The PPI present in Apotex’s capsules is not loaded as separate first and second doses that provide pulsatile release, wherein the second dose is at least 10% larger than the first dose. Although this portion of the Court’s Reasons is highly redacted, the Court ultimately concluded that Apotex’s capsules contain only one dose in each capsule and that the PPI is released in a single, continuous delayed release fashion.
In its attempt to prove infringement, Takeda relied on the bioequivalence testing of Apotex’s product to show that, for some of the subjects in the study, the plasma concentration-time profile showed a second peak, thus indicating a pulsed release of the PPI. The Court discounted this evidence as “cherry-picking” a few plasma concentration curves while ignoring the majority of the other data and, importantly, while ignoring the mean plasma concentration-time data.
Takeda’s expert also attempted to use the plasma-concentration curves to prove that the PPI released in the second pulse was at least 10% larger than the first pulse. The Court gave no weight to this evidence, in part because such an approach ran contrary to established scientific principles.
Lack of Sound Prediction
The Court began its analysis by noting that utility must be either demonstrated or soundly predicted as of the filing date. To meet the test for sound prediction, there must be a factual basis for the prediction, an articulable line of reasoning from which the desired result could be inferred from the factual basis, and there must be proper disclosure of the factual basis and line of reasoning in the patent. An established exception to the disclosure requirement is that facts or reasoning that form part of the common general knowledge of the skilled person need not be disclosed in the patent.
In the case of the 916 Patent, the Court found that the information provided in the patent, in particular Example 1, was insufficient to form a basis for a sound prediction of utility. Rather, the key information on which the prediction was based was provided by additional modelling simulations that the inventors had done prior to the filing date but had not disclosed in the 916 Patent. The Court held that without these additional simulation data, the skilled person would not have had the necessary line of reasoning to predict that the claimed dosage form would achieve the practical utility. As a result, the asserted claims failed to meet the requirements for sound prediction.
Insufficiency
Related to the sound prediction analysis, the Court further found that the information found in Example 1 of the 916 Patent was insufficient for the skilled person to understand how the claimed dosage forms provided the required pharmacokinetic threshold plasma concentration through pulsatile release of drug.
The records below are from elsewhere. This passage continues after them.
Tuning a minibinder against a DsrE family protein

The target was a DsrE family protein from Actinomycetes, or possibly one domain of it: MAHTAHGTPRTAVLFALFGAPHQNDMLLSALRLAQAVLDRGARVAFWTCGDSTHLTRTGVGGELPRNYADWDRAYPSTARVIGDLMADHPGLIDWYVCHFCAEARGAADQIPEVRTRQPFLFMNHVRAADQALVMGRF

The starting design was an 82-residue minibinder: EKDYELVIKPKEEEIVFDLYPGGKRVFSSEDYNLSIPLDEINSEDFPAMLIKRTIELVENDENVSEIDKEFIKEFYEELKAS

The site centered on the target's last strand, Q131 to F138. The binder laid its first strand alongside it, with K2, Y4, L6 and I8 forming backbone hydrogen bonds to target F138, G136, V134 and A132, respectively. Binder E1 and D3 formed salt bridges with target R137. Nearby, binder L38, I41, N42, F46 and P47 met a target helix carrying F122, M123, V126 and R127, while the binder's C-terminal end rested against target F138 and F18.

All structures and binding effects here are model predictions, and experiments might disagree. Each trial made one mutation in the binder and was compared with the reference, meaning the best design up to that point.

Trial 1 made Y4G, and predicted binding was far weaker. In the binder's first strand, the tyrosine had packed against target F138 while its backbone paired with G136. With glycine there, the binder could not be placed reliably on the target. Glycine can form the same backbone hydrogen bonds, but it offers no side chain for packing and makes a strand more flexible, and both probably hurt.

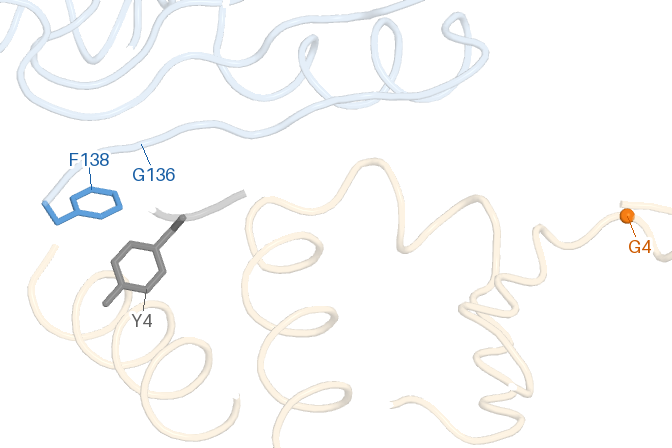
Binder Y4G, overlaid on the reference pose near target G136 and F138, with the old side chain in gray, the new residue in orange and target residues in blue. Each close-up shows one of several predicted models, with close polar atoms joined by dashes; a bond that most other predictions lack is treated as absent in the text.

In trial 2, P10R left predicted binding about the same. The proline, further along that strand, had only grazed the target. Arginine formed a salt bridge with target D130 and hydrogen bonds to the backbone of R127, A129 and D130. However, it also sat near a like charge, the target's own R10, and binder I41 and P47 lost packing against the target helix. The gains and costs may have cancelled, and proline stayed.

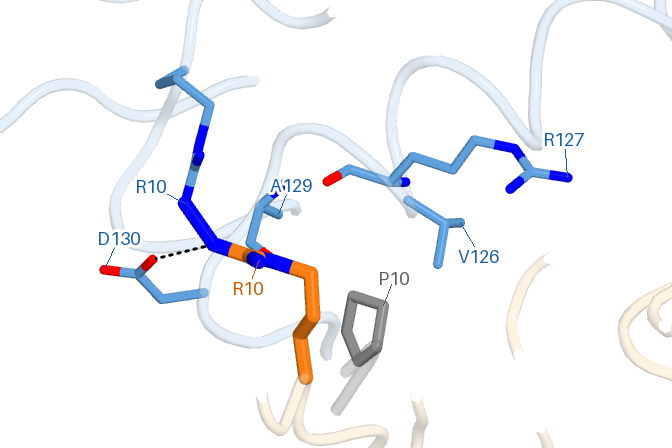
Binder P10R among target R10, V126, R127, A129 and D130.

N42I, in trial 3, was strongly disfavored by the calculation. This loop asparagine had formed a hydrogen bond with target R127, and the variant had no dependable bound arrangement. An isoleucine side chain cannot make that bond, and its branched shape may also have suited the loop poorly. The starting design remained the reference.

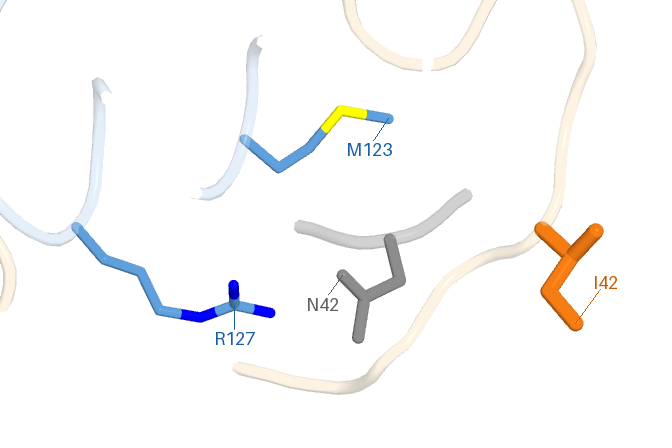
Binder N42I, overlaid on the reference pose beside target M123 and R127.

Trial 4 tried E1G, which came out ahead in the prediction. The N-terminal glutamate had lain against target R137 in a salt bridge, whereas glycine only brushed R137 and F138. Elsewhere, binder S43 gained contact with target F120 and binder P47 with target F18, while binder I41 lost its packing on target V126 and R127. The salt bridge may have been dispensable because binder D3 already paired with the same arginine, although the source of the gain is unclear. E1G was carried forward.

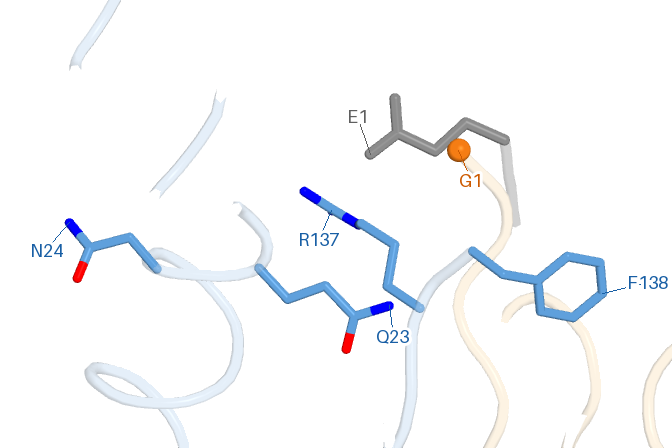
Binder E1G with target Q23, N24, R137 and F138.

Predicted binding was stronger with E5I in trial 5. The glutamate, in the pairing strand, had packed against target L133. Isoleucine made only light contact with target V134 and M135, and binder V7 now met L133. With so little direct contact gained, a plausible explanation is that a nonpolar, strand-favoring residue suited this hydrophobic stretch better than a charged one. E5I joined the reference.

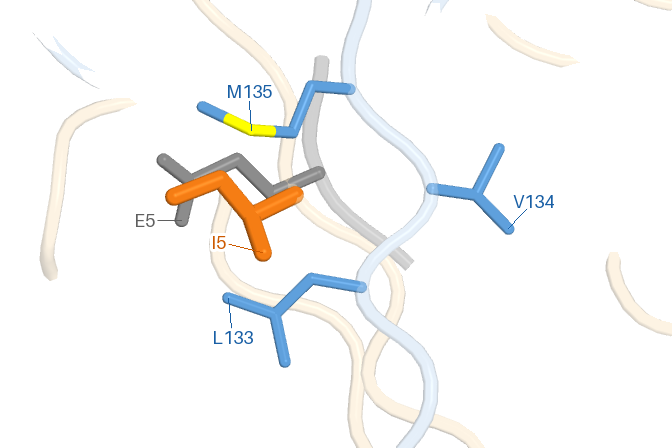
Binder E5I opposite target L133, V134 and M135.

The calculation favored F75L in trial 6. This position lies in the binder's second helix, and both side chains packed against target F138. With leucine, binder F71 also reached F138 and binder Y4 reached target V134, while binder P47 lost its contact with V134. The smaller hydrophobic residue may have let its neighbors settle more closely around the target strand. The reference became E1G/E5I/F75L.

The skilled person would have had to undertake a research project in the form of conducting simulation modelling similar to what the inventors had done to arrive at the claimed dosage forms. As a result, the patent was invalid for insufficiency.
Other Invalidity Attacks
Apotex also raised other invalidity allegations, including anticipation and obviousness, but the Court dismissed those attacks.
Conclusion
This decision raises a number of issues that patent practitioners must be aware of when drafting and enforcing patents. For example, Canadian Courts continue to require that a patent must disclose sufficient information that, when combined with the common general knowledge, will allow a skilled person to soundly predict the utility and to put the claimed invention into practice. Further, when proving infringement, Canadian Courts require patentees to adduce evidence that is “sufficiently clear, convincing and cogent to satisfy the balance of probabilities test” – speculative evidence of infringement will not be enough.
Takeda has 30 days from the date of Judgment (February 7, 2024) to appeal to the Federal Court of Appeal.